Problemy z rozrusznikiem w mk4... nie mam już nerwów!

  
Sortuj wg daty:
rosnąco malejąco
Miałem problemy z odpaleniem. Jak auto postało na dworze parę dni i przekręcałem kluczyk w stacyjce nie było żadnej reakcji. Zapalały się tylko kontrolki, ale rozrusznik nie kręcił. Żadnego odgłosu nawet nie wydawał. Przekręcałek kluczyk kilka razy i za którymś zapalał.

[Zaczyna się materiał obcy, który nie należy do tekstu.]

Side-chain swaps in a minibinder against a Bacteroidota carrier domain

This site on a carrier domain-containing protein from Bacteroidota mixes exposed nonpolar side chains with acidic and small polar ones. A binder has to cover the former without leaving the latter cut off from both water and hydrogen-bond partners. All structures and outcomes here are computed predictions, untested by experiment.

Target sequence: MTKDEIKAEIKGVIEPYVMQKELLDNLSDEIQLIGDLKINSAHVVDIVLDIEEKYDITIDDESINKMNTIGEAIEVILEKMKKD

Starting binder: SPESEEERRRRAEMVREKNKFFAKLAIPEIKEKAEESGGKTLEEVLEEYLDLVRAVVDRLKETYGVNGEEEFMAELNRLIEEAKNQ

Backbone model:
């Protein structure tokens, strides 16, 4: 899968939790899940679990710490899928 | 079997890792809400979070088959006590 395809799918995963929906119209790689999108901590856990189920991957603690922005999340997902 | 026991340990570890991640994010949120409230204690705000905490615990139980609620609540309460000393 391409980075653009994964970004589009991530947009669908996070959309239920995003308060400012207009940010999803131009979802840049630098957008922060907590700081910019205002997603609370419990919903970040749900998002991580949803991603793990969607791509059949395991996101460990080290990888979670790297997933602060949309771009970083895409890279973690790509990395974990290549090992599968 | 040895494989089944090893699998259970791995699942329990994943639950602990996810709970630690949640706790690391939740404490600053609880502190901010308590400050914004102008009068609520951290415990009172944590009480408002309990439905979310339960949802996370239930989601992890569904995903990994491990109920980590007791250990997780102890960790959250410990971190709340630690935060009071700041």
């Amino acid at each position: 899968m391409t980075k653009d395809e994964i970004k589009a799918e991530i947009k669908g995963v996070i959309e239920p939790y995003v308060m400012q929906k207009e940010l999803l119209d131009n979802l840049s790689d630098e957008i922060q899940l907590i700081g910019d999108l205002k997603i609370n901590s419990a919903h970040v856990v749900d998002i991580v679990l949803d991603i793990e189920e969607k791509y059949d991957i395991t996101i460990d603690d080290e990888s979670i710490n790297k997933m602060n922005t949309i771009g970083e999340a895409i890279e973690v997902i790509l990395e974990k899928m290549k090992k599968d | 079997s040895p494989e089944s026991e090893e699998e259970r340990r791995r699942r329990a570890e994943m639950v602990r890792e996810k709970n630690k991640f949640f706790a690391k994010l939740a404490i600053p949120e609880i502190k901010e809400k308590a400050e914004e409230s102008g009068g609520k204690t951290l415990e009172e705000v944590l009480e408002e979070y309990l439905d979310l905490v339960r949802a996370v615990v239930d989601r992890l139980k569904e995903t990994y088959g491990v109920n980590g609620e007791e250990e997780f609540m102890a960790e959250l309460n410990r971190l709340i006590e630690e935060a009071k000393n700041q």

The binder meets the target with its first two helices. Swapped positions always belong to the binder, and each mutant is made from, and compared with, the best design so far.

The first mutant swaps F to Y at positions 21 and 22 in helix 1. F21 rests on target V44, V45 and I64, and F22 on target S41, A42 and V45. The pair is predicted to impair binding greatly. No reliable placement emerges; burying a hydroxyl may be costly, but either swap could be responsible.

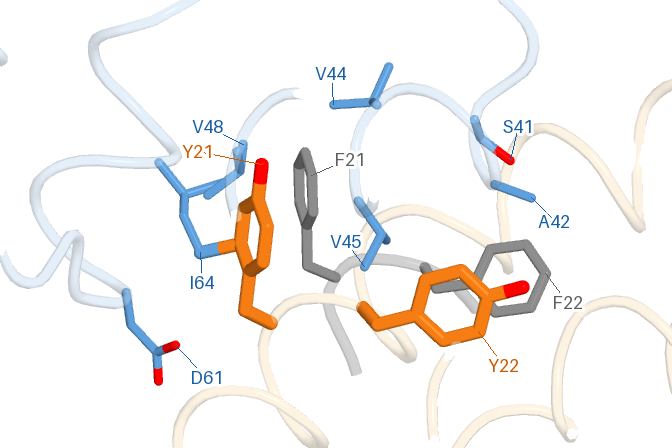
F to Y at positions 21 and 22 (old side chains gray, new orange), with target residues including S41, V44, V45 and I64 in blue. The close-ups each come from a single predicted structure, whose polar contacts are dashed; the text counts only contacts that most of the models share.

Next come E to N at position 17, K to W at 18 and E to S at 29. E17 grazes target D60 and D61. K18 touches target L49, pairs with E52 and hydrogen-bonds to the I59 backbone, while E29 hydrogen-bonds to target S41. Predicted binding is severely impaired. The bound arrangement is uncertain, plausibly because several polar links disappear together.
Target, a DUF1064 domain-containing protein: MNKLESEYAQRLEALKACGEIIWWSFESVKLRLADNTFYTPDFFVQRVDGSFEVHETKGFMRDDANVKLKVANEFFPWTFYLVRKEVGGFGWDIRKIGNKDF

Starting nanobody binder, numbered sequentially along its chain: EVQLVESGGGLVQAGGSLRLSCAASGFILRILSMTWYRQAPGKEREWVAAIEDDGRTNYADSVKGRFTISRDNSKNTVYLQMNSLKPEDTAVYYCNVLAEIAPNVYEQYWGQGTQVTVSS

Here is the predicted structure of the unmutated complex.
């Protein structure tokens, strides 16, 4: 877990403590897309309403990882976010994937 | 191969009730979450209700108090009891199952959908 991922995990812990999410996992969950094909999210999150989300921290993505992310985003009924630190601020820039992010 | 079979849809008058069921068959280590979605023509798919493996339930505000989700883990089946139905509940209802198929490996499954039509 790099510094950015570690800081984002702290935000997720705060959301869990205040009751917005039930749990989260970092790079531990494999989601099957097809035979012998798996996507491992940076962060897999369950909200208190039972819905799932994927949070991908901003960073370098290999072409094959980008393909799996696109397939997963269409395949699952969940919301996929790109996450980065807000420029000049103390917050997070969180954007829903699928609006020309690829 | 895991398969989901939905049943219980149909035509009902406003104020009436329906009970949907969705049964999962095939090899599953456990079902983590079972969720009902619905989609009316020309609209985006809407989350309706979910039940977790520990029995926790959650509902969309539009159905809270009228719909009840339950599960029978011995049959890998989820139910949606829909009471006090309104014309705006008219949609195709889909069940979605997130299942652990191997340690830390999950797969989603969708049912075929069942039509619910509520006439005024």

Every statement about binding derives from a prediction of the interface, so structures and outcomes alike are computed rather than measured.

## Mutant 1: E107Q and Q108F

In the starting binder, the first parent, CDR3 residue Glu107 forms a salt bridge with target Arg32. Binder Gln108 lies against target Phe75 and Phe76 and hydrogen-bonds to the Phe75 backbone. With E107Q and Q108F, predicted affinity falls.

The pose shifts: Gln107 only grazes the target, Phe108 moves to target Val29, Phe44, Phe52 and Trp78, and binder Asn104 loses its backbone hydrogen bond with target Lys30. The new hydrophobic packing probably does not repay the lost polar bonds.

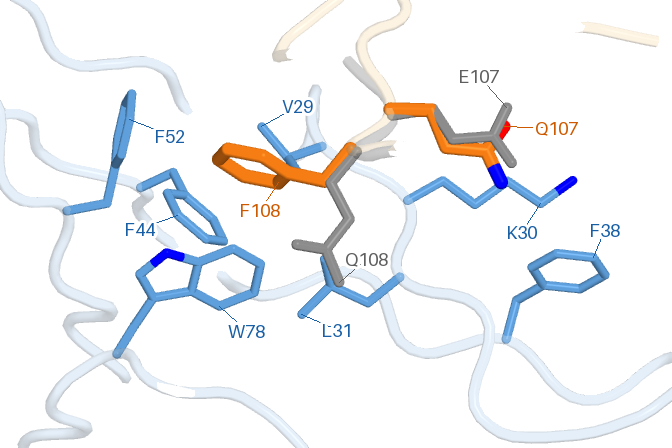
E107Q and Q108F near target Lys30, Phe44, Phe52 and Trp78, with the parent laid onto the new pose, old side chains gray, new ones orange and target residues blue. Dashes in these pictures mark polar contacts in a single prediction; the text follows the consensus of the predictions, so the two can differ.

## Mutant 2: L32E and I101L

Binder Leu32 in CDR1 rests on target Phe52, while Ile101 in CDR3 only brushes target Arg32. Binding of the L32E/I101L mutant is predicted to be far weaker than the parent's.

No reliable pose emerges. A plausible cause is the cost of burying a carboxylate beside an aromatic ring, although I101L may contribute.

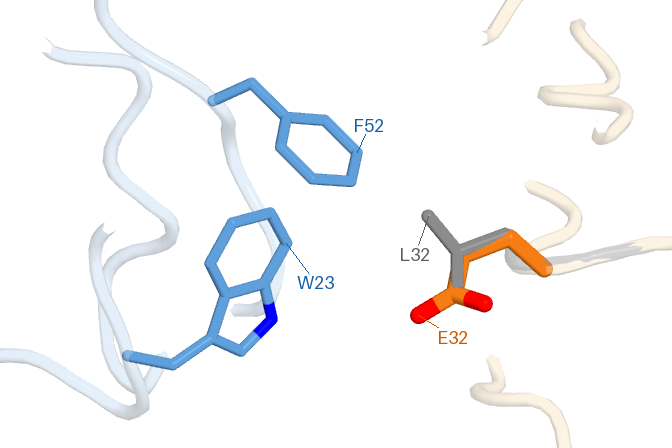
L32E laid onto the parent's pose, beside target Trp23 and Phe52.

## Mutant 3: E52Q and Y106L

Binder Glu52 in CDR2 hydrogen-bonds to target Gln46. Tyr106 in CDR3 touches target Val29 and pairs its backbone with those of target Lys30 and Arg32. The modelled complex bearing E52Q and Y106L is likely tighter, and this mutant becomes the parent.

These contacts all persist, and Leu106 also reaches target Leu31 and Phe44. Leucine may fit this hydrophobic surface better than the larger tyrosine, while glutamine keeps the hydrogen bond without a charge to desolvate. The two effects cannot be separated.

Wymieniłem rozrusznik na inny. Na początku było dobrze ale po tygodniu znów to samo z tą różnicą że tym razem kiedy przekręcałem kluczyk słychać było takie "pyknięcie" rozrusznika ale znowu nie kręcił. No to zmieniłem stacyjkę. Znowu przez tydzień było dobrze, nawet ostatnio kręcił ale pokręcił parę razy i znowu padł. Znowu tylko "tyknięcie" i nie chce kręcić. Nawet na krótko teraz już nie pali gdy złączam przewody przy stacyjce.
Dodam że to Escort mk4.
Ktoś coś może poradzić jeszcze?


[ wiadomość edytowana przez: McGyver dnia 2006-03-31 10:53:19 ]
  
 
Podstawowa sprawa sprawdzić kabel prądowy idący do rozrusznika. Potem sprawa numer dwa. Wziąć miernik i sprawdzić, czy podczas trzymania zapłonu w pozycji odpalania jest prąd na małym kabelku idącym do automatu . Moze trzeba bedzie dodatkowo sprawdzic ten kabel. Jeśli słychać samo pykanie a nic sie nie dzieje, to wina leży po stronie rozrusznika, prawdopodobnie automat(elektromagnes) pada już i raz zaskakuje raz nie .I teraz takie pytanie. Czy wymieniałeś samą stacyjkę, czy kostkę od stacyjki również?
  
 
Tzn wymieniłem samą kostkę od stacyjki bo nie widzę wady w stacyjce.
  
 
Znalazłem przyczynę. Niepotrzebnie zmieniałem rozrusznik, bo ten pierwszy był dobry a wkładka od stacyjki była zła. Drugi rozrusznik miał wadę. Bolec który wychodzi na stacyjkę ruszał się i nie łączył.